Animações digitais, criadas a partir de imagens videográficas. Seqüências de imagens que exploram as zonas de fronteira entre distante/próximo, anterior/posterior, dentro/fora, captadas a partir de deslocamentos e rotações, promovidas pela câmera em movimento ao registrar paisagens e sala de trabalho. Reflexos e matizes servem como ponto de partida para animações que criam zonas de indefinição e de interpenetração entre interno e externo, distante e próximo.
Vôo Cego I, 1998. Animação digital. Duração: 55 segundos. Apresenta projeções de luz, nas quais se reconhece fragmentos de uma paisagem natural e de uma sala de trabalho, simultaneamente.

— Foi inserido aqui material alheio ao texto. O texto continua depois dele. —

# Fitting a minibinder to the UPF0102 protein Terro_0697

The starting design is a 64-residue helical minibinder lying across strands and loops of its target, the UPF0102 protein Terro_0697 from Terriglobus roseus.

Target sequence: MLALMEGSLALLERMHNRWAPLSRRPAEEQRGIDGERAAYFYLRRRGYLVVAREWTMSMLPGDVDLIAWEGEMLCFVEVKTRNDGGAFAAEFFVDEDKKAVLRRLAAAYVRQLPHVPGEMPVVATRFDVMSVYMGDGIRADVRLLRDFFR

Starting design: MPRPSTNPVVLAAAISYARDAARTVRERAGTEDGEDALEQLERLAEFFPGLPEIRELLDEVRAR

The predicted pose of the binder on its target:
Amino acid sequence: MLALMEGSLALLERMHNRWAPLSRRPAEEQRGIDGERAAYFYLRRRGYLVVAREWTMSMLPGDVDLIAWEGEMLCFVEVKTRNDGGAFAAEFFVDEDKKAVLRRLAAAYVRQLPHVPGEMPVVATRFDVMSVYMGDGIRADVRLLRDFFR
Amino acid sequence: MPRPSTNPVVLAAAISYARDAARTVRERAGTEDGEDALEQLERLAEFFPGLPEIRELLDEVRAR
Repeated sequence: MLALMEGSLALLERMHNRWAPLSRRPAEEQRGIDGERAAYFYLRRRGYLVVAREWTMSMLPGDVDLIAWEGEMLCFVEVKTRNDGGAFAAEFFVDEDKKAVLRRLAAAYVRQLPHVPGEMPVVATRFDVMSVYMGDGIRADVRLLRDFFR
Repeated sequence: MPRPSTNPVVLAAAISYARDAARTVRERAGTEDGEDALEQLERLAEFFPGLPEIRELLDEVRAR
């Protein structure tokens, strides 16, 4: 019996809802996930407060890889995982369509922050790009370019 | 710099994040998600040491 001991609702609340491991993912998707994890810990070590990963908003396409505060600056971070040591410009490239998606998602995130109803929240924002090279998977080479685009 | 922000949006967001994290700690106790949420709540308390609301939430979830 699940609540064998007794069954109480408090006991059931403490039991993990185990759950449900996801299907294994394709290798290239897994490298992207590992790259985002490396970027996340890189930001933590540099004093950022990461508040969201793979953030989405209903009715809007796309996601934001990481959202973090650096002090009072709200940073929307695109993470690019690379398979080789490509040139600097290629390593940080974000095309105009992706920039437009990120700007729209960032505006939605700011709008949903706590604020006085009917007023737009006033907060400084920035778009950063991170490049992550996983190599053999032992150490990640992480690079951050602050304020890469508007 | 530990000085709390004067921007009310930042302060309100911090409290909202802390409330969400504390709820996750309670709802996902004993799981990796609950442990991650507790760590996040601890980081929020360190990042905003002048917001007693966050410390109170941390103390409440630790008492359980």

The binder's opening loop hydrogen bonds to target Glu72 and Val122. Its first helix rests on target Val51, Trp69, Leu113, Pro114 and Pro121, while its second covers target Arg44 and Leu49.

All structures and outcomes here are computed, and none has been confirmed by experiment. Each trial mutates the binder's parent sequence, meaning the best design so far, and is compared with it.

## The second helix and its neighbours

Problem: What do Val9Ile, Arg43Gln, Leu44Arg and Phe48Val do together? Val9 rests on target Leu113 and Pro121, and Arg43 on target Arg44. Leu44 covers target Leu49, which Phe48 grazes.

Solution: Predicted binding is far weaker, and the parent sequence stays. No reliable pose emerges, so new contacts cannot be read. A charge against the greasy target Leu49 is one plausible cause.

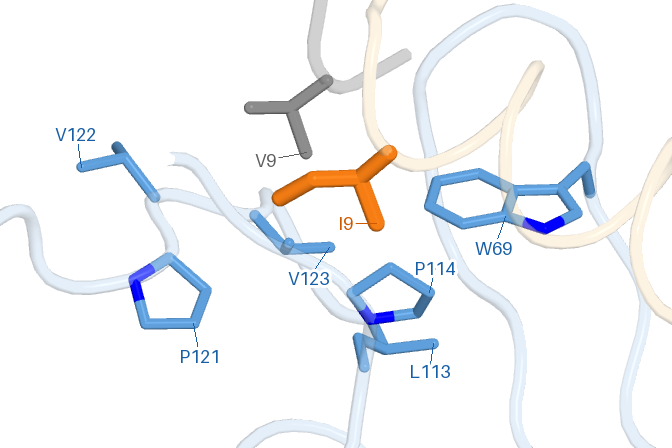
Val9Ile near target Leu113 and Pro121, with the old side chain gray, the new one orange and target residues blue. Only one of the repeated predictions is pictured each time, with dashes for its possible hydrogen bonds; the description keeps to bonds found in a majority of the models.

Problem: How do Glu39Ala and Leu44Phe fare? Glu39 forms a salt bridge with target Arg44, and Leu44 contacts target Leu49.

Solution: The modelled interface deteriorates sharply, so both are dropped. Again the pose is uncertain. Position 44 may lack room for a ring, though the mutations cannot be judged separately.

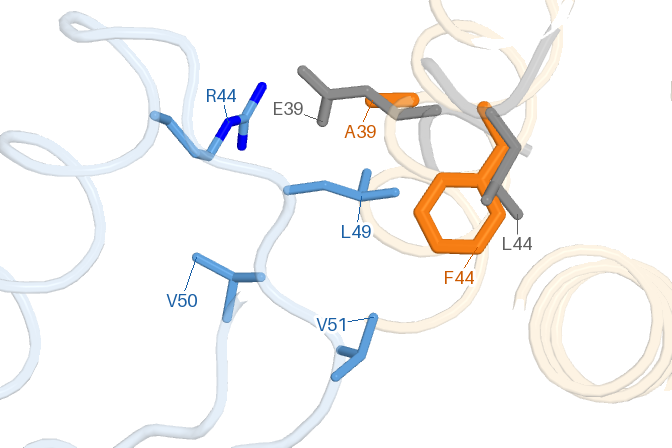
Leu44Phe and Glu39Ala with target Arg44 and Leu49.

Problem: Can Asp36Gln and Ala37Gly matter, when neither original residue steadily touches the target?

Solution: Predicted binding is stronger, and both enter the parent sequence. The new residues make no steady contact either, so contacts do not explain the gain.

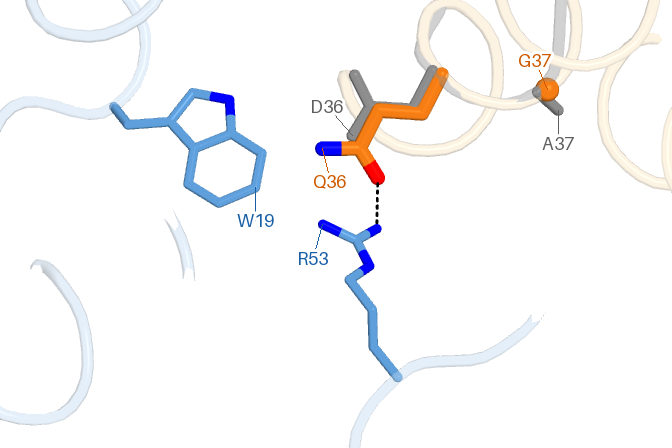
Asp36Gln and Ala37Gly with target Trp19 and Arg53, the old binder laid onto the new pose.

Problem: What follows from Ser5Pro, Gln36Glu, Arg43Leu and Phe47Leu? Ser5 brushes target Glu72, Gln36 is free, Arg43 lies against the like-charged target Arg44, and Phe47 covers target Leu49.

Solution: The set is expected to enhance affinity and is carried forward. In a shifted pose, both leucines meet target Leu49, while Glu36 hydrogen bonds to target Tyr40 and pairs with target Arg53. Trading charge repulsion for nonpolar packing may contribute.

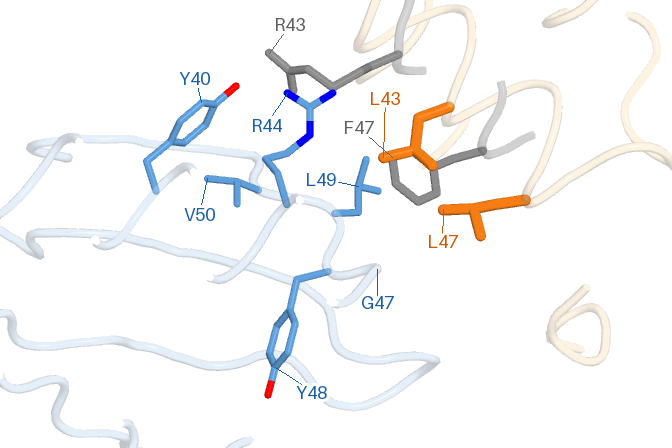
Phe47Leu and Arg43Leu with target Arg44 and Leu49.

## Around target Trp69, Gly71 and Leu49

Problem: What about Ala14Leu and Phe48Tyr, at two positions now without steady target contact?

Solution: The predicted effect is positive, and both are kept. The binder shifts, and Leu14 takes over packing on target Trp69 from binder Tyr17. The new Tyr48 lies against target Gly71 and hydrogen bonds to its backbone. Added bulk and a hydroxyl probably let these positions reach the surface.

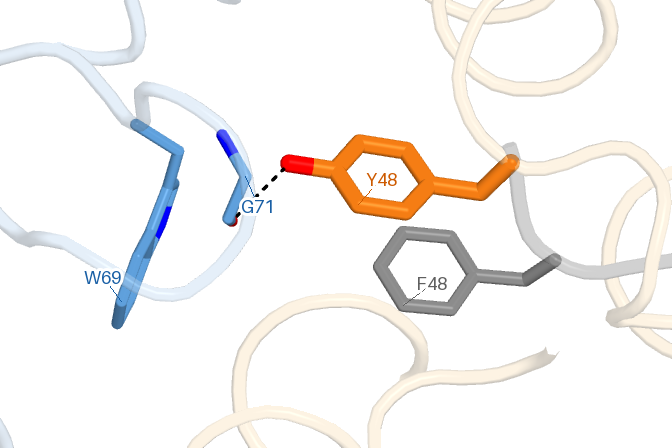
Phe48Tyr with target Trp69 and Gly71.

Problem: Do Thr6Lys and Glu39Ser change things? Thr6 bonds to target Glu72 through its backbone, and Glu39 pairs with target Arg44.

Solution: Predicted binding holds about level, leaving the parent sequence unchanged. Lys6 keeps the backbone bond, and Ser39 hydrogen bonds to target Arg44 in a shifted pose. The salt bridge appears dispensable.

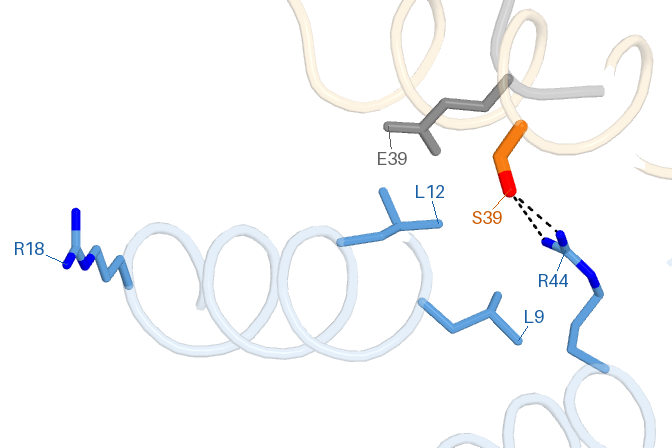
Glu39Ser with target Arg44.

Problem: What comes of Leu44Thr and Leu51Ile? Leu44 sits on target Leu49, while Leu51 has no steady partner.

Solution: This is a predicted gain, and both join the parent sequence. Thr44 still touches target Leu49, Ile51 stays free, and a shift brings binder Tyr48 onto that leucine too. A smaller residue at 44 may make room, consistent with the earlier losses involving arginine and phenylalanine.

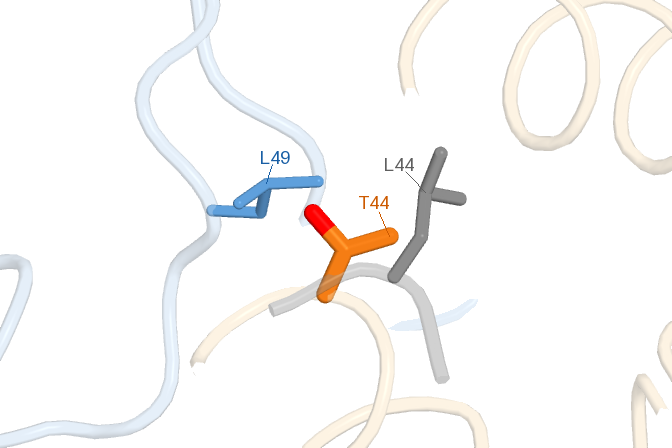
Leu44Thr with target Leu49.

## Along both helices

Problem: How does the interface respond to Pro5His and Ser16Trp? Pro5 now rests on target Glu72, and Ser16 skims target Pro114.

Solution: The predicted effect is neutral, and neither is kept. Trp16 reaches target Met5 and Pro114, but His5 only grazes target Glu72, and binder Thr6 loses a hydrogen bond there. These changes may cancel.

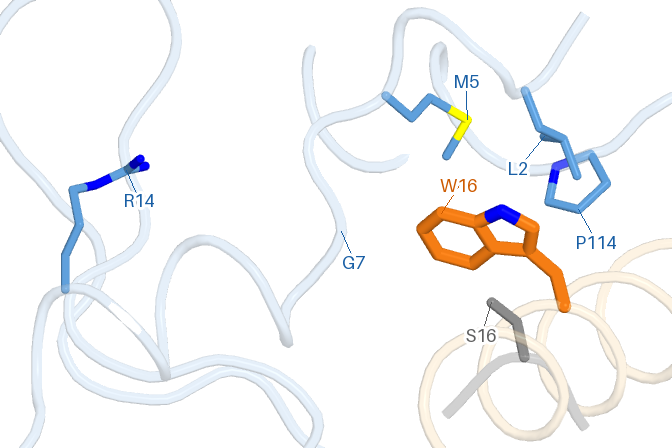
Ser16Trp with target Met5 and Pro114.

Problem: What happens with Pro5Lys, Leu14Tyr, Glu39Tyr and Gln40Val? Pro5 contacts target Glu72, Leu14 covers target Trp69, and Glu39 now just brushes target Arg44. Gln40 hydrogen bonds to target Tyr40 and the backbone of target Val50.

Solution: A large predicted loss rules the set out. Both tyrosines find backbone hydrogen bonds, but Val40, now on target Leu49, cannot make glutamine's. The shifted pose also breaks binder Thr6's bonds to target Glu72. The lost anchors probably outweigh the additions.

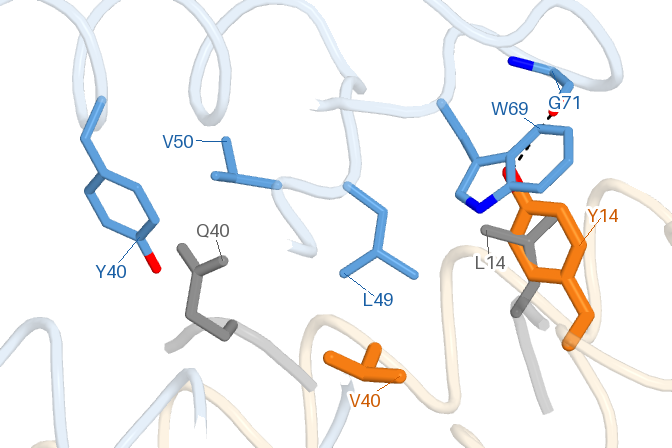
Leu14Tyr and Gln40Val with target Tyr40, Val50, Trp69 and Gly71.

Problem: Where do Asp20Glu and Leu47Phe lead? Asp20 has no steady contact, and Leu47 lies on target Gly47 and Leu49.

Vôo Cego I foi construído a partir de duas captações videográficas: uma tomada externa, paisagem, e uma tomada interna, sala de atelier. Em ambas as captações, a câmera foi posicionada na mão e o corpo promoveu um movimento circular em velocidade constante, ajustando a câmera no recurso de auto-foco. Na montagem das duas tomadas, os quadros “fora de foco” foram reduzidos a poucos quadros, alterando-se assim a velocidade original, mantendo-se a seqüência, e os “em foco” foram repetidos na proporção em que os anteriores haviam sido subtraídos, mantendo-se a duração original. O resultado é uma aceleração no “fora de foco” e um retardamento, ou quase congelamento do “em foco” de cada um dos fragmentos interno e externo. O fragmento da tomada interna foi sobreposto ao da tomada externa e, depois, o da externa foi sobreposto ao da interna.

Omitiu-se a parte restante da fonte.